Ele adorava sua criação, eu também adorava sua criação.
Eu dizia, como é possível nuvem ser cachorro, virar sapo, virar casa?
Eu dizia, isto não pode estar acontecendo!
Eu dizia, estou sonhando.
Eu dizia, ouve o medo do guarda.
Eu dizia, me segura pra eu não cair do muro!
Eu dizia, olha!
Eu dizia, vamos!
Eu dizia, escuta!
Eu dizia, estou pronta pra cuspir.
Eu dizia, respira, sente, suspira, sorri, chora, morde, engole, sonha, corre, reza, ama, come, canta!
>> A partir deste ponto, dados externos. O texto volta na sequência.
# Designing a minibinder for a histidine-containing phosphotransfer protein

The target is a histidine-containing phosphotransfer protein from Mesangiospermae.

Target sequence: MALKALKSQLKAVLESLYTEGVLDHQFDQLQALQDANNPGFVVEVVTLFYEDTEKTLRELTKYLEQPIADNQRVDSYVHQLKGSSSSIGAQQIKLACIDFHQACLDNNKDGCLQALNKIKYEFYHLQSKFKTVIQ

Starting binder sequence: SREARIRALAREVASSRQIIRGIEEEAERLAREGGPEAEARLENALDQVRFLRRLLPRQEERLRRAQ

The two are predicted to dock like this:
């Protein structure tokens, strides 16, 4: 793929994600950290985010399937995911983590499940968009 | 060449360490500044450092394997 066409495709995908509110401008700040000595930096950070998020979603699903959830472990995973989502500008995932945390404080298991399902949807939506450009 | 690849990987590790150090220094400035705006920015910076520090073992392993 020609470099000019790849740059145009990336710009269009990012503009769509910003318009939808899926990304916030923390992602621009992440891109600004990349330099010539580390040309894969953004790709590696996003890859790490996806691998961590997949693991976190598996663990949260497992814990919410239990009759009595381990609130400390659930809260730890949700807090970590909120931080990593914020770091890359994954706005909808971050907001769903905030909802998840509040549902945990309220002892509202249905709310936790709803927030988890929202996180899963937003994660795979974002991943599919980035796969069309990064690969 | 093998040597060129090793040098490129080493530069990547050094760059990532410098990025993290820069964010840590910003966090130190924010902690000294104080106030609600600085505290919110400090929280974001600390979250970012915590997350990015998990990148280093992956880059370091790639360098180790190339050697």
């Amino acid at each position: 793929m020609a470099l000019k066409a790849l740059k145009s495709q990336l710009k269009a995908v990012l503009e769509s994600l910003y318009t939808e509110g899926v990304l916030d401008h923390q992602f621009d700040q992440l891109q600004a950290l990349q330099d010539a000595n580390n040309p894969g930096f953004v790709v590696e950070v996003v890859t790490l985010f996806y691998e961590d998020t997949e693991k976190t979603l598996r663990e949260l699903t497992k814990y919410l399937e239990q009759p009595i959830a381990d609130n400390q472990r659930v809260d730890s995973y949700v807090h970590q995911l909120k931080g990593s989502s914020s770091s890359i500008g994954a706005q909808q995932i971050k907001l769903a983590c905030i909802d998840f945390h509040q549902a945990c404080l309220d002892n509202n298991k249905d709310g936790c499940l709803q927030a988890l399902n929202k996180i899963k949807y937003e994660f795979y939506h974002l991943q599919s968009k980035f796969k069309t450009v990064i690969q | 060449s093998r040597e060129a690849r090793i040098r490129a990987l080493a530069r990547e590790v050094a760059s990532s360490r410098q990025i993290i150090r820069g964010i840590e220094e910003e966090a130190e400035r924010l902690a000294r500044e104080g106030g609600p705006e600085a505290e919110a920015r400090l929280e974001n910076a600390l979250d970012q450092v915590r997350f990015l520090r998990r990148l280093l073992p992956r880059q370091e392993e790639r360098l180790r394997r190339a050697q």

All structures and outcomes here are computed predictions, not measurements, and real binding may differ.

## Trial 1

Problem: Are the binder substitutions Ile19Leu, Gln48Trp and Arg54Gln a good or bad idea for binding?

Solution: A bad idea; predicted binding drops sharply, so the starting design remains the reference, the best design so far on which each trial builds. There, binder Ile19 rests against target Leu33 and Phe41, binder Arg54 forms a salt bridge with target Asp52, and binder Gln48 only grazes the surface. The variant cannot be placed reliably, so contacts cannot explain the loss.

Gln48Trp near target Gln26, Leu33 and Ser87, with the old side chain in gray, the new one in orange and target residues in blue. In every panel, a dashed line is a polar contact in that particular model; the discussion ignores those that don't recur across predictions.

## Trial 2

E eu respirava todo o ar que cabia nos pulmões; e fervorosamente o expelia até desmaiar; e sonhava todos os sonhos do universo, olhava as paisagens esquecidas, chorava as lágrimas do mundo.
E gargalhava com os abismos e apostava corrida com o vento.
Hoje, sinto as artimanhas do vento, o cheiro do ar, assopro os desenhos das nuvens, acalmo o guarda medroso. Não trepo no muro, me assombro com meus sonhos, respiro com respeito, choro com um olho de cada vez. Ainda dou gargalhadas com os abismos e adoro cuspir!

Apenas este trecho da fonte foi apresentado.